In 2002, after Bear died, Shields got another dog, Theo, then six months old, from the same kennel outside Princeton where Bear’s father came from. Bear and Theo, though only distantly related, come from the same bloodline, and Shields, who is not married and has no children, calls him his “grandson,” just as he called Bear his “son.” Whereas Bear was a one-man dog, Shields says, “Theo is sweeter and cuter and loves kids.”
At three and half, Theo already has under his rescue dog belt a kidnapping, a lost child, and a missing woman. Shields and West are already at work on their next book: “Theodore to the Rescue,” told in the first-person in Theo’s “voice,” is a picture book for children to help them understand what to do if they become lost in the woods. They are hoping to turn the book into a series.

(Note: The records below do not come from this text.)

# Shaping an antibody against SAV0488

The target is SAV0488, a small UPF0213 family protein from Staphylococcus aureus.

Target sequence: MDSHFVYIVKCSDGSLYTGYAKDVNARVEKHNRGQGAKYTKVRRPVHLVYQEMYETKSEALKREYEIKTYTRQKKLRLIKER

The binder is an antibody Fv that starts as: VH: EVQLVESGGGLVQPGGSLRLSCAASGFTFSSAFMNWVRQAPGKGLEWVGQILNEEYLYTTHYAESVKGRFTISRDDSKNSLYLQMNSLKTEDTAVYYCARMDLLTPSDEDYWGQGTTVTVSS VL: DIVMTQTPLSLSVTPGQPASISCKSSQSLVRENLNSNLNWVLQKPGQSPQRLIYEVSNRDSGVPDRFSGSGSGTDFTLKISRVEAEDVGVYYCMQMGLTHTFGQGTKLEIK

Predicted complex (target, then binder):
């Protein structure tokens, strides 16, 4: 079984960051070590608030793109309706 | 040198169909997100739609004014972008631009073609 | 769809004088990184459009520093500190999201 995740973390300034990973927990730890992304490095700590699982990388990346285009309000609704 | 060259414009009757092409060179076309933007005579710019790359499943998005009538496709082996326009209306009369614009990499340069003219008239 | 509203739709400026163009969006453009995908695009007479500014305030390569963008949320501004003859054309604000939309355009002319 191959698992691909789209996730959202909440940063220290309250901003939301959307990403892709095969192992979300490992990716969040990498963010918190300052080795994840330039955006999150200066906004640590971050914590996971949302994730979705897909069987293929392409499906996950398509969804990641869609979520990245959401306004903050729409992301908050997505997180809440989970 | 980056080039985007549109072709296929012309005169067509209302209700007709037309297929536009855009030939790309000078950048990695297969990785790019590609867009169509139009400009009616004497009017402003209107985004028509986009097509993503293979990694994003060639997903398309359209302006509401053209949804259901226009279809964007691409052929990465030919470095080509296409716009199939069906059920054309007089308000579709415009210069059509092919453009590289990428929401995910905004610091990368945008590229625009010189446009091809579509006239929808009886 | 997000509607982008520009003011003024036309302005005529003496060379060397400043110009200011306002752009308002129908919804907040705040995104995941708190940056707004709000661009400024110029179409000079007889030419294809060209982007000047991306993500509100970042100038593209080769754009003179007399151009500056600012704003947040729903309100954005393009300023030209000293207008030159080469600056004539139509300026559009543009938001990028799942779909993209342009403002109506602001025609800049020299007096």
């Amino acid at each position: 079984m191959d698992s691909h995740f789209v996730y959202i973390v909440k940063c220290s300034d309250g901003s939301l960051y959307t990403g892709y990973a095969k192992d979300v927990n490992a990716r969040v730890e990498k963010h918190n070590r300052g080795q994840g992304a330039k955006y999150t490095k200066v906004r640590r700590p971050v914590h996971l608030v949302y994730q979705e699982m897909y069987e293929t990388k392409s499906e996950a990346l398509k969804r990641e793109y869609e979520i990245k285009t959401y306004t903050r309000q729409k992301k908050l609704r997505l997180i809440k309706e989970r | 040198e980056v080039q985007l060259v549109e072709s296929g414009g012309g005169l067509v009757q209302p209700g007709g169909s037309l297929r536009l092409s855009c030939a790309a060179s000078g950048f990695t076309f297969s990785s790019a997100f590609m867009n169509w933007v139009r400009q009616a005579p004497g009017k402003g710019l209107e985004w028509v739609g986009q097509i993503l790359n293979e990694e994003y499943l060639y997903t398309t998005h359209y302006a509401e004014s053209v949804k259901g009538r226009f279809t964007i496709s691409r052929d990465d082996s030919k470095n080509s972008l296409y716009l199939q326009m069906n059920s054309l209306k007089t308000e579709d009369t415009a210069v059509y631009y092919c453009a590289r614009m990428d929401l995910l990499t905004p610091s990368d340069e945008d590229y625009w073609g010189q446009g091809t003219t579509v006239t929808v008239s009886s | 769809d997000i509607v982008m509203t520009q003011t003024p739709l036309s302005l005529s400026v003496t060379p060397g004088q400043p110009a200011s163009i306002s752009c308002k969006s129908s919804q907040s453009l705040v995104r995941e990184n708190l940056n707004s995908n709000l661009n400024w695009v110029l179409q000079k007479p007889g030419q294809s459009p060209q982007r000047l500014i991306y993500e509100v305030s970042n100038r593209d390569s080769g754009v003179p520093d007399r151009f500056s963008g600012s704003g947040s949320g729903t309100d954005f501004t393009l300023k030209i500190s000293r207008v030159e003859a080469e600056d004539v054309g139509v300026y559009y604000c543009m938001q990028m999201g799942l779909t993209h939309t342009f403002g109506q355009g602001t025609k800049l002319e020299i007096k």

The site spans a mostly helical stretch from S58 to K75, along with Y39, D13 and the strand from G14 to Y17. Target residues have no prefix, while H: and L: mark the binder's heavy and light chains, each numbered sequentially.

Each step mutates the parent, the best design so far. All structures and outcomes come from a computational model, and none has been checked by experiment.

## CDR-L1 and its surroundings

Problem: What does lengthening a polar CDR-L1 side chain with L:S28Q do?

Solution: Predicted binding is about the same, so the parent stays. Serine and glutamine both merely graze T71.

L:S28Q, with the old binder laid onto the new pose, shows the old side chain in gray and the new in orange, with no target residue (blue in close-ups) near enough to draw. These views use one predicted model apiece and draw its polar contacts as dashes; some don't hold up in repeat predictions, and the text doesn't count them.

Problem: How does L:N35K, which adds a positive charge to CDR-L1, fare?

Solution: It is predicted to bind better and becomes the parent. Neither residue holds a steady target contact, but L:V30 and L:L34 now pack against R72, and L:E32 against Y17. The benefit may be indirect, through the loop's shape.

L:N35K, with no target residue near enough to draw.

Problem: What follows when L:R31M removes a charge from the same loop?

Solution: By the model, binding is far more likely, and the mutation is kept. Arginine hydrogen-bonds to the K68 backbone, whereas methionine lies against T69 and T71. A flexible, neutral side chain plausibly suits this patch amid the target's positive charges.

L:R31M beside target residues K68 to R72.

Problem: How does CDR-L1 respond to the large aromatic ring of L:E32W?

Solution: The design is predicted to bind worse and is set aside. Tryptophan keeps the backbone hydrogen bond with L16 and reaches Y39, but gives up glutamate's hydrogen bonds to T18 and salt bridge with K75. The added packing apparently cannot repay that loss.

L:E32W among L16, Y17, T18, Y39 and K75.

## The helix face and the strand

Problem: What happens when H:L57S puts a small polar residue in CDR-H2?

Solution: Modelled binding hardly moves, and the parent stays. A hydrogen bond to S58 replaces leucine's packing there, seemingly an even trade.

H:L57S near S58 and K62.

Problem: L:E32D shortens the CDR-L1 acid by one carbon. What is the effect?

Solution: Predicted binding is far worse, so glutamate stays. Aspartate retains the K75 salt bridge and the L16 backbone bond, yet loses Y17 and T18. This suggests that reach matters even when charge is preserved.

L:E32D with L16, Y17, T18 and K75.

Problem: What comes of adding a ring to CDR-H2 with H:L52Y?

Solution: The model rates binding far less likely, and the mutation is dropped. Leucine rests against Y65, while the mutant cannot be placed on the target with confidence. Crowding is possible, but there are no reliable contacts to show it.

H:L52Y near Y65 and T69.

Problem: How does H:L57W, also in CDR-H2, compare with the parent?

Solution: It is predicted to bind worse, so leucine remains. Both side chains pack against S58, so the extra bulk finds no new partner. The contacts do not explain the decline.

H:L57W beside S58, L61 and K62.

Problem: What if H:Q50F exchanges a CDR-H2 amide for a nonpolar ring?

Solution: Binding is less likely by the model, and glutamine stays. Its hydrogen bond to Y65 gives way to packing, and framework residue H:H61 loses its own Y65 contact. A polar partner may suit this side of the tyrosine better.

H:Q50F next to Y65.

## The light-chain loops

It appears that Theo has the same powerful “way” that Bear had. After the ribbon cutting at the opening of the Aurora Hospital in Oshkosh, Wisconsin, Shields and Theo went upstairs to visit patients. A woman came up to Shields and asked, “Can you visit my daughter; she’s been in a diabetic coma for two weeks, and she loves animals.” Thinking to himself that the visit wasn’t going to change anything, he nevertheless followed her. When they got to the room, Theo leaped onto the bed. As a dozen news people were in the doorway flashing their cameras, the woman came out of the coma.